[[ Excerpted data open ]]
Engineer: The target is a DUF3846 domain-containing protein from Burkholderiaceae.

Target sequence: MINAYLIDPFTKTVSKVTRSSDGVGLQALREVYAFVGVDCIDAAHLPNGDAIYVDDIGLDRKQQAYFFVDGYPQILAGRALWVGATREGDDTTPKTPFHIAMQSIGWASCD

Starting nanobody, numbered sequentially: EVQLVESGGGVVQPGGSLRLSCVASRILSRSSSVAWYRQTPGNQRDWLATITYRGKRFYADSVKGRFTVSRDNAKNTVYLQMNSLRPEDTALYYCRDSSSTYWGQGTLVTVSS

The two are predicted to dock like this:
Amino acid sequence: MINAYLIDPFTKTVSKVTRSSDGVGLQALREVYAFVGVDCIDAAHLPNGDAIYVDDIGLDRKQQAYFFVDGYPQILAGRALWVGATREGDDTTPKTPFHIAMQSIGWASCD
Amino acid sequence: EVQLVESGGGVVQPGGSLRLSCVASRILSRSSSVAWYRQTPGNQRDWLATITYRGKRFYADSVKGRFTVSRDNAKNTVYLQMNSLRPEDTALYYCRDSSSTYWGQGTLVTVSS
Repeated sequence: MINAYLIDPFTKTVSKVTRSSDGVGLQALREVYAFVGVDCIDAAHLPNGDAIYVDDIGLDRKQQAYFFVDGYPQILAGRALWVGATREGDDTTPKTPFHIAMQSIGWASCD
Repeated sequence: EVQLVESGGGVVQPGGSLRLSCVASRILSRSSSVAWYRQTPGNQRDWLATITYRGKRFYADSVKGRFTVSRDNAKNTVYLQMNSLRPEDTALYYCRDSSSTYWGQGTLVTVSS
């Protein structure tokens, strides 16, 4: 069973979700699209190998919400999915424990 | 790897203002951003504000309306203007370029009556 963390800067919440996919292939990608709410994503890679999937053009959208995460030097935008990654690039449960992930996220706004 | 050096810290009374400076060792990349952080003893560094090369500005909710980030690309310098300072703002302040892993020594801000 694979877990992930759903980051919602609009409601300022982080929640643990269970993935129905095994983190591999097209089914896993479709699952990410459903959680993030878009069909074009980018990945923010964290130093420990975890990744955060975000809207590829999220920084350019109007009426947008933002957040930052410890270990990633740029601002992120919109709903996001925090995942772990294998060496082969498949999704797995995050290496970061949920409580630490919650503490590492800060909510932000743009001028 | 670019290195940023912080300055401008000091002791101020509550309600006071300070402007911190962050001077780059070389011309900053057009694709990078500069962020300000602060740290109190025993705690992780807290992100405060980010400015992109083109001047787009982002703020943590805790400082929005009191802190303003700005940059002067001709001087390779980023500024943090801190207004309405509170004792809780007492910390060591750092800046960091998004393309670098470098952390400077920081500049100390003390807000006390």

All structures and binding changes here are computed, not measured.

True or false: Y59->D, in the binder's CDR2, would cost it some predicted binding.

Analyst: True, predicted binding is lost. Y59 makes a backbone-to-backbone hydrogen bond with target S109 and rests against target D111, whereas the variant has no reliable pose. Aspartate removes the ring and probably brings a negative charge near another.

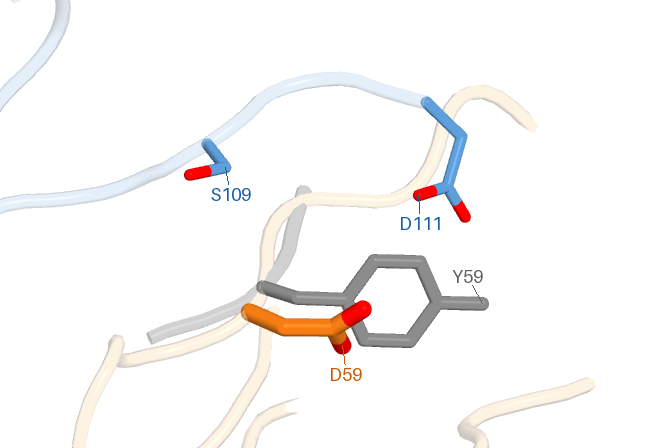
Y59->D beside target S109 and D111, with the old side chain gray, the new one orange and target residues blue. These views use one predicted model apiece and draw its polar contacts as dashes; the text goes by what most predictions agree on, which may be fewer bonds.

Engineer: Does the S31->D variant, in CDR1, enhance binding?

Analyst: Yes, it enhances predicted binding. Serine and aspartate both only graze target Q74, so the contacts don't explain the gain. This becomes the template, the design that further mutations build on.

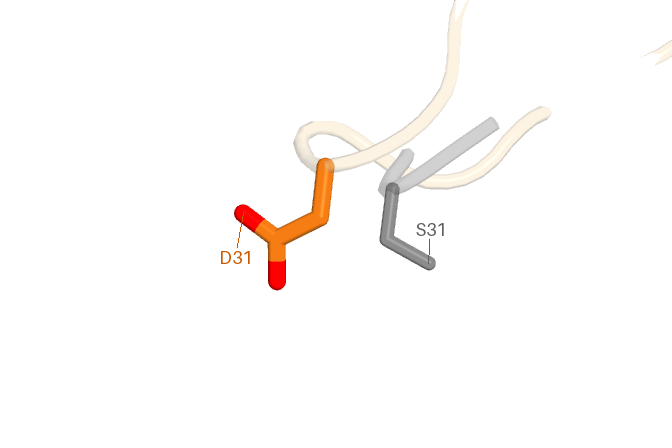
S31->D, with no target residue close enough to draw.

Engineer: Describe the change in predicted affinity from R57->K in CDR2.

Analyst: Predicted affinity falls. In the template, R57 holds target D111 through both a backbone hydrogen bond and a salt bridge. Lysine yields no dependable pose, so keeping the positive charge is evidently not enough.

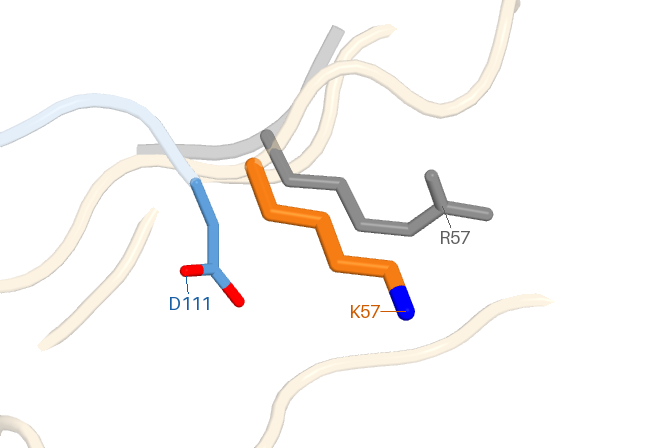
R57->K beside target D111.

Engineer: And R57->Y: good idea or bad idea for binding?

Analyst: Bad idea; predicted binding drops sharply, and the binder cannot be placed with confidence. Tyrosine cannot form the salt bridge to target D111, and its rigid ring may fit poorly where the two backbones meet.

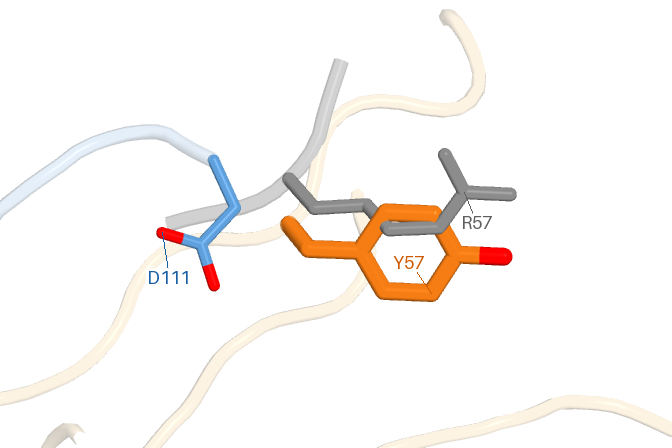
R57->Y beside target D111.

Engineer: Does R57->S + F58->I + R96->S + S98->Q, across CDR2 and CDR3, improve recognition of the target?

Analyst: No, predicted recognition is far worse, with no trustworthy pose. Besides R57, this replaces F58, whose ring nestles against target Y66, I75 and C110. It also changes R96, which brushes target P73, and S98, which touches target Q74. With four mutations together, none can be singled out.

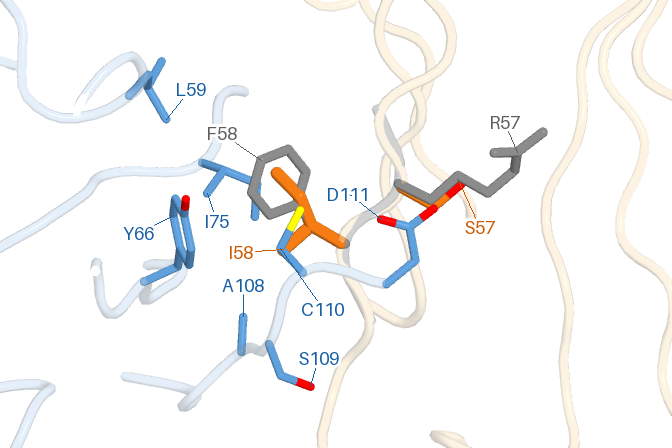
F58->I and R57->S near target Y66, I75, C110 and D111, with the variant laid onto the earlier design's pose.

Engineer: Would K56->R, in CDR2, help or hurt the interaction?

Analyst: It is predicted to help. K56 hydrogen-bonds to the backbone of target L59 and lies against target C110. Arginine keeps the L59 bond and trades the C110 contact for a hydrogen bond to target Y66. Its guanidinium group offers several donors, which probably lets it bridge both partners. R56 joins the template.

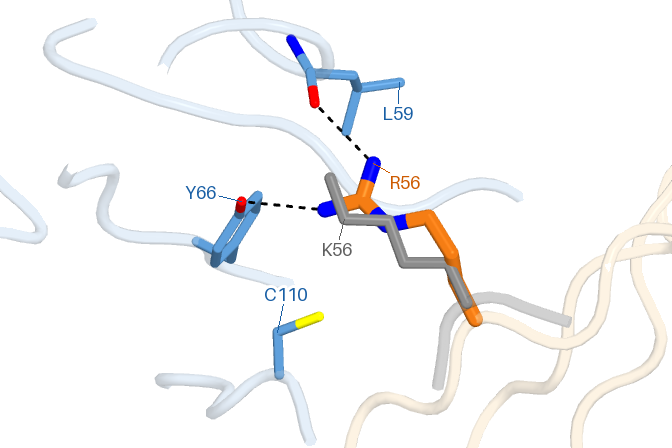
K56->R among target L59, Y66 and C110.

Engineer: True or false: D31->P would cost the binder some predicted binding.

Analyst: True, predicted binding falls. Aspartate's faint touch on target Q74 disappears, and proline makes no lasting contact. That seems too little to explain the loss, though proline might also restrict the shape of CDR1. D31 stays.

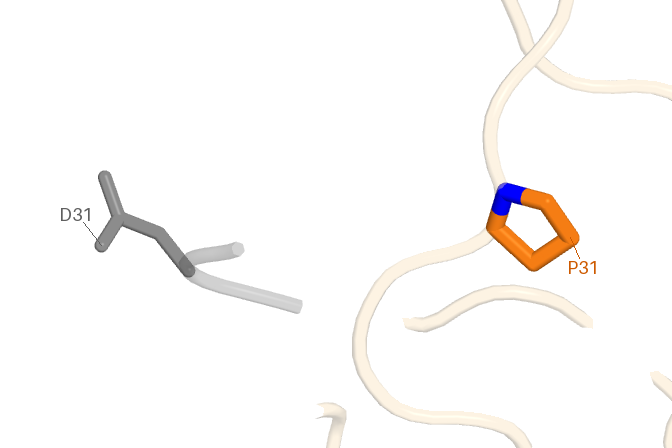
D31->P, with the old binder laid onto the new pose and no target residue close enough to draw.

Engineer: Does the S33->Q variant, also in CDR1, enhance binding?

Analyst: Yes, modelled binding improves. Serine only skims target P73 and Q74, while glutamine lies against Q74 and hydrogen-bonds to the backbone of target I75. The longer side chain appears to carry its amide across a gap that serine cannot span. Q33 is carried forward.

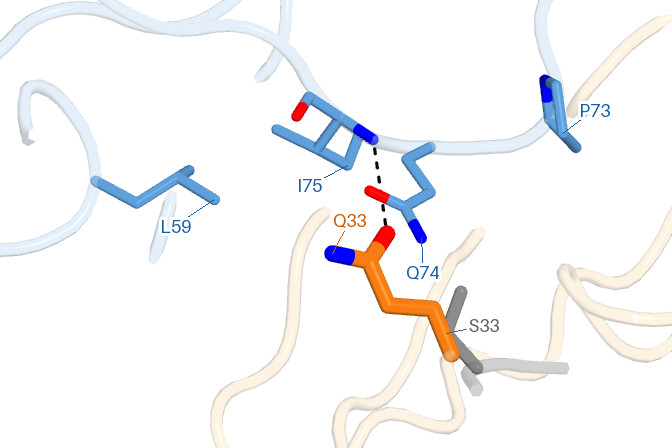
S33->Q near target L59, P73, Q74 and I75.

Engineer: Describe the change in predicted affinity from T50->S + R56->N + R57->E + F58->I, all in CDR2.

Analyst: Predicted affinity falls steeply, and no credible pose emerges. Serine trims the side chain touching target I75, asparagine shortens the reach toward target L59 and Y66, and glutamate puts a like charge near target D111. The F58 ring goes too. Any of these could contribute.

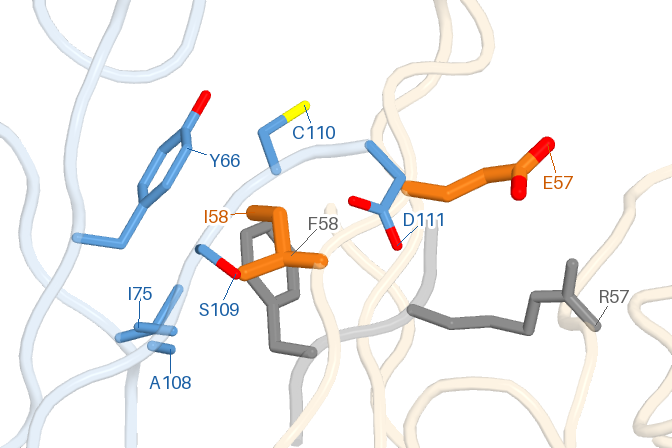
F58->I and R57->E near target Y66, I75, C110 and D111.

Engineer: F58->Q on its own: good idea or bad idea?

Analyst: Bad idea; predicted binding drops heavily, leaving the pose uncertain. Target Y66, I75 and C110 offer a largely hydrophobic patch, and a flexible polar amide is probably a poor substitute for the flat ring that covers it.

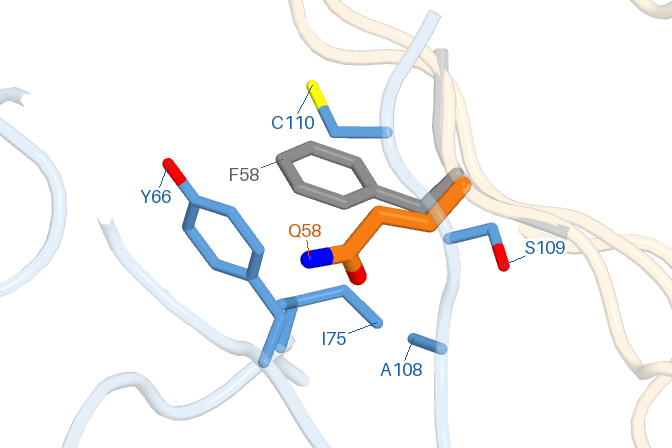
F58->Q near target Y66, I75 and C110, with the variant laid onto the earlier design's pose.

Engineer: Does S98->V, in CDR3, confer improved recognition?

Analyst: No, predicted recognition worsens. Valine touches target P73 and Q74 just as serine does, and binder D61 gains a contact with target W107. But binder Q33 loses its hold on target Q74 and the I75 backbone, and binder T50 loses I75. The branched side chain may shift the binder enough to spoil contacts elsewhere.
[[ Excerpted data closed ]]
### Requirement
Above, find the line with "F58->I and R57->S"; copy it and every line down to the line with "K56->R among target L59, Y66 and C110.", exactly and both included, but no pictures.

### Exercise output
F58->I and R57->S near target Y66, I75, C110 and D111, with the variant laid onto the earlier design's pose.

Engineer: Would K56->R, in CDR2, help or hurt the interaction?

Analyst: It is predicted to help. K56 hydrogen-bonds to the backbone of target L59 and lies against target C110. Arginine keeps the L59 bond and trades the C110 contact for a hydrogen bond to target Y66. Its guanidinium group offers several donors, which probably lets it bridge both partners. R56 joins the template.

K56->R among target L59, Y66 and C110.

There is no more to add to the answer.